Task brief: Where does the word "against" show up in the records? Copy every line that has it.

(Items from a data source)
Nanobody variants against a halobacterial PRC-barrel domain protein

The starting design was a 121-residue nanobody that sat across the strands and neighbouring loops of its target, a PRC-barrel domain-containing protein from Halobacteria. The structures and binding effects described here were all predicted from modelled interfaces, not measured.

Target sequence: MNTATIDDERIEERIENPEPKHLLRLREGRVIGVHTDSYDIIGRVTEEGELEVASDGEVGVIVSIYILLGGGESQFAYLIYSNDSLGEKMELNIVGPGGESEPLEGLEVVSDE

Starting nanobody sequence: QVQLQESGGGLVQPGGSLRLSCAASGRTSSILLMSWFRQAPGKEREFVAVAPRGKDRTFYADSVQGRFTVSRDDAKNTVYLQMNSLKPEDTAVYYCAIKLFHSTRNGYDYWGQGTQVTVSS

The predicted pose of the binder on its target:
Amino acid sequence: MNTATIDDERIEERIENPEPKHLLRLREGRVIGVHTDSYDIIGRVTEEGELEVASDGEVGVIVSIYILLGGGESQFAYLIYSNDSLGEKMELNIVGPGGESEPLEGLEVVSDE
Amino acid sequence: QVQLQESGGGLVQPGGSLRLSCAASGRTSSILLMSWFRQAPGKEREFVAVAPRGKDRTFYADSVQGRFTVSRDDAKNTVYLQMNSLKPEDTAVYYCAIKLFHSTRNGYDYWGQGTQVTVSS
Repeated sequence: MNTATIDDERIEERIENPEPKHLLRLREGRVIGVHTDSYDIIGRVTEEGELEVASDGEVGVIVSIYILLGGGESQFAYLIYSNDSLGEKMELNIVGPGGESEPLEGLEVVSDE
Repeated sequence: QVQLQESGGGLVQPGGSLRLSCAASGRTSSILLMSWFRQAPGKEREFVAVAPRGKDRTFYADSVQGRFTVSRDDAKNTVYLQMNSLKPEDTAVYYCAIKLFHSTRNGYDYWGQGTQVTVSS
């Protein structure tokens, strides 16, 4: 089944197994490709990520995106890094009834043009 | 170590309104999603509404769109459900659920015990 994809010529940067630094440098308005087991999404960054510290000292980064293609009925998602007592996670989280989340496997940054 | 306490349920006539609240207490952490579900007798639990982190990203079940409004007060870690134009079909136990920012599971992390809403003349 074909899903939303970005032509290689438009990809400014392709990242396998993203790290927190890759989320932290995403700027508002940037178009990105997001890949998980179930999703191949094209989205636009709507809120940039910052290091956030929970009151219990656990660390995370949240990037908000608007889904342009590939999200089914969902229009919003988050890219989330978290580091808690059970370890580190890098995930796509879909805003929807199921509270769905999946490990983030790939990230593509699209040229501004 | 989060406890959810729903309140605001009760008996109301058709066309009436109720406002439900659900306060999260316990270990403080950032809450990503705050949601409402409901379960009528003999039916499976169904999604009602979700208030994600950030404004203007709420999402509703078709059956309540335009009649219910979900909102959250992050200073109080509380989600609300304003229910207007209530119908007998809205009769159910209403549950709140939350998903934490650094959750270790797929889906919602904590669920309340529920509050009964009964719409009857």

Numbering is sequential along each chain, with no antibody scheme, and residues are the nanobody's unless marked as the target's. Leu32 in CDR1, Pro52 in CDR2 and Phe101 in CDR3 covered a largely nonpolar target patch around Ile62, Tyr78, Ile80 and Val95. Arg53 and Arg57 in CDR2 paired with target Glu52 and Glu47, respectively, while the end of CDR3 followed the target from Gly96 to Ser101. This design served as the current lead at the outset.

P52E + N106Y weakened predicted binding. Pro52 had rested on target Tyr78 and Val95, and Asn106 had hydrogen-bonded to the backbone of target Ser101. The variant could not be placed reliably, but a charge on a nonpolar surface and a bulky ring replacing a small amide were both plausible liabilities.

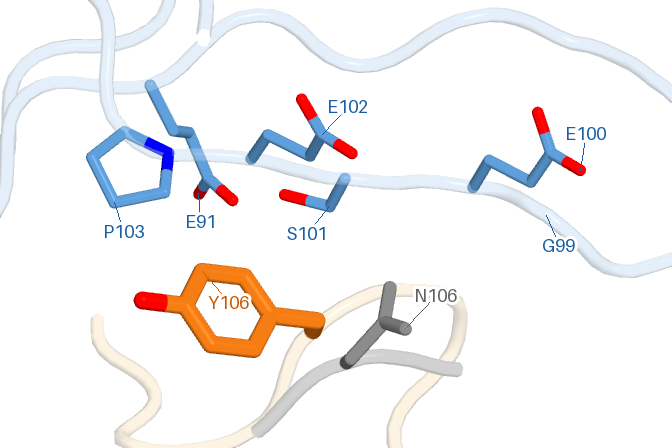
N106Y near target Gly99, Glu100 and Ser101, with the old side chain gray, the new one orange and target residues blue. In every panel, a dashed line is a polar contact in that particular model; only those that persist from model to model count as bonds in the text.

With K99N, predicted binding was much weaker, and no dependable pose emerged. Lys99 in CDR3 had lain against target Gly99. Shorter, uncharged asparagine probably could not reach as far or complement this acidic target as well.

Output:
Nanobody variants against a halobacterial PRC-barrel domain protein
With K99N, predicted binding was much weaker, and no dependable pose emerged. Lys99 in CDR3 had lain against target Gly99. Shorter, uncharged asparagine probably could not reach as far or complement this acidic target as well.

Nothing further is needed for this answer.